### Brief:
Transcribe the following entries word for word. End with the line where "Predicted complex (target, then" appears.

[Dataset items]
- - -

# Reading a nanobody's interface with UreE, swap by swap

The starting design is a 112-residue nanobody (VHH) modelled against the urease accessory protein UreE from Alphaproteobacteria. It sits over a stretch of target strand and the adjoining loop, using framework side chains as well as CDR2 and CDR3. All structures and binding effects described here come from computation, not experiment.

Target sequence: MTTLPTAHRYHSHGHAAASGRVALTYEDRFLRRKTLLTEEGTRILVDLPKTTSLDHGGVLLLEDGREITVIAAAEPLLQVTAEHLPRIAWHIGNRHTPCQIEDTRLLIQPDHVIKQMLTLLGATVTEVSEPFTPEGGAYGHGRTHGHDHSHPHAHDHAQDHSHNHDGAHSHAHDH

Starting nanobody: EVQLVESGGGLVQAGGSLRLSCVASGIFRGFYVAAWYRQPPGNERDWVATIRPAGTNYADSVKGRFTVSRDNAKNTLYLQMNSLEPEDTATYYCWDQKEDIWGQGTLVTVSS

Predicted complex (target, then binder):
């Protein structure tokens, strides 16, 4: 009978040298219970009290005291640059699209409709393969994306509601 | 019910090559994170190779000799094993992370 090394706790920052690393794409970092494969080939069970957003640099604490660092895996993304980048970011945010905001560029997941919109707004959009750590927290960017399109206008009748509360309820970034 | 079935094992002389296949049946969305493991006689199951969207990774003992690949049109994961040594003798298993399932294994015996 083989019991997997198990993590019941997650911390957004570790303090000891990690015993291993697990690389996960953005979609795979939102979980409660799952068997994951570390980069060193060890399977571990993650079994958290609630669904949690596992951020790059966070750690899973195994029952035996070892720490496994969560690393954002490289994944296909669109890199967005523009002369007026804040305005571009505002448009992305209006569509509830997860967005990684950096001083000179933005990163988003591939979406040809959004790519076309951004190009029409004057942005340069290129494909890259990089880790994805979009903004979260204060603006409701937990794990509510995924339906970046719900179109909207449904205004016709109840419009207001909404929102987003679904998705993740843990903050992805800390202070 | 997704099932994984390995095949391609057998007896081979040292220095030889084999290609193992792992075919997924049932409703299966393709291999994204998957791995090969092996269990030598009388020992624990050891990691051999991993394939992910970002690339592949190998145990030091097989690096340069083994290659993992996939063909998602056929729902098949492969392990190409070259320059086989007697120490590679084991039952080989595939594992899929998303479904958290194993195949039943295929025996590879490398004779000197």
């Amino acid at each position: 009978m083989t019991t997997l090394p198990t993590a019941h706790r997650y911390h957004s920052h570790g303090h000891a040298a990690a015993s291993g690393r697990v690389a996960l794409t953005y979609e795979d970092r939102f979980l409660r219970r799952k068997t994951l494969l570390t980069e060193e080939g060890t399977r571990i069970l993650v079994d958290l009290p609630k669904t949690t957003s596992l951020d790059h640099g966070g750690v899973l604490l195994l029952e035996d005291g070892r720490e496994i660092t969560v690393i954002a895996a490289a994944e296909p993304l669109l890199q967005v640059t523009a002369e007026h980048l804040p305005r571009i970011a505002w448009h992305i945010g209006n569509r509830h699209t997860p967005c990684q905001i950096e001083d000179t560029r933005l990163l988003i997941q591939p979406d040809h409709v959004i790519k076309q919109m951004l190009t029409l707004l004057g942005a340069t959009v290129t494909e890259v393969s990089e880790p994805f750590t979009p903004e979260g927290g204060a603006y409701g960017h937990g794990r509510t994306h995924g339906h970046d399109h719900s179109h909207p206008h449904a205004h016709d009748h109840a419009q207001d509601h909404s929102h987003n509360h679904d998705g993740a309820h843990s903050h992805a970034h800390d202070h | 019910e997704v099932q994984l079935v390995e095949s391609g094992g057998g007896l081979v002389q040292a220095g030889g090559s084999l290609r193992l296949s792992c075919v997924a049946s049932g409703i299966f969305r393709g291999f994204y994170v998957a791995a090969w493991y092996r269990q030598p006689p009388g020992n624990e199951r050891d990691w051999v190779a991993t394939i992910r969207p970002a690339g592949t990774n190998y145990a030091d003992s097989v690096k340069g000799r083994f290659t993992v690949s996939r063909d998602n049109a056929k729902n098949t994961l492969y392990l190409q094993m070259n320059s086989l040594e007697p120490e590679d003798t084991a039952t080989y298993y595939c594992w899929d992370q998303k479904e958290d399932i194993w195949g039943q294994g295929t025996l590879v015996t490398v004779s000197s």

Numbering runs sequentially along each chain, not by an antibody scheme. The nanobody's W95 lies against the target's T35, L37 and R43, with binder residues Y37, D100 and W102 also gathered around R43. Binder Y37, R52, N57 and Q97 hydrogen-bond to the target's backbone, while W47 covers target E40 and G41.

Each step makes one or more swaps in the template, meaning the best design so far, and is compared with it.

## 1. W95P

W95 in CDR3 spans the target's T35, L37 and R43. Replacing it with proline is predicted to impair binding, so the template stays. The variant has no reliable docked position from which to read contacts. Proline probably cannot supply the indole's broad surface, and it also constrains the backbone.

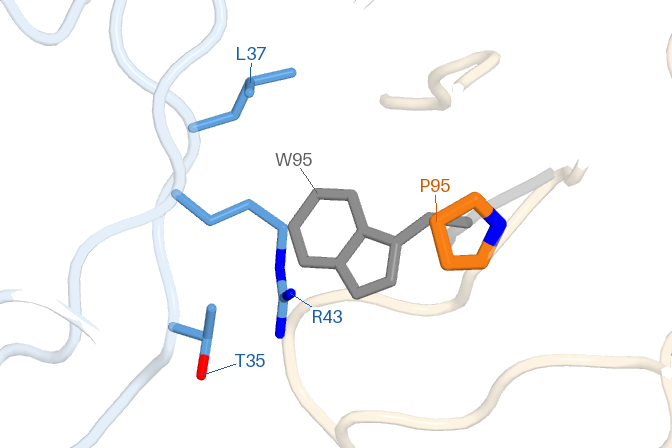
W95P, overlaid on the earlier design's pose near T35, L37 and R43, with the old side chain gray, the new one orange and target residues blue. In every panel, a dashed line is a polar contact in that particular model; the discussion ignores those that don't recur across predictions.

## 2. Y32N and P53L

- - -

### Solution for this problem:
# Reading a nanobody's interface with UreE, swap by swap

The starting design is a 112-residue nanobody (VHH) modelled against the urease accessory protein UreE from Alphaproteobacteria. It sits over a stretch of target strand and the adjoining loop, using framework side chains as well as CDR2 and CDR3. All structures and binding effects described here come from computation, not experiment.

Target sequence: MTTLPTAHRYHSHGHAAASGRVALTYEDRFLRRKTLLTEEGTRILVDLPKTTSLDHGGVLLLEDGREITVIAAAEPLLQVTAEHLPRIAWHIGNRHTPCQIEDTRLLIQPDHVIKQMLTLLGATVTEVSEPFTPEGGAYGHGRTHGHDHSHPHAHDHAQDHSHNHDGAHSHAHDH

Starting nanobody: EVQLVESGGGLVQAGGSLRLSCVASGIFRGFYVAAWYRQPPGNERDWVATIRPAGTNYADSVKGRFTVSRDNAKNTLYLQMNSLEPEDTATYYCWDQKEDIWGQGTLVTVSS

Predicted complex (target, then binder):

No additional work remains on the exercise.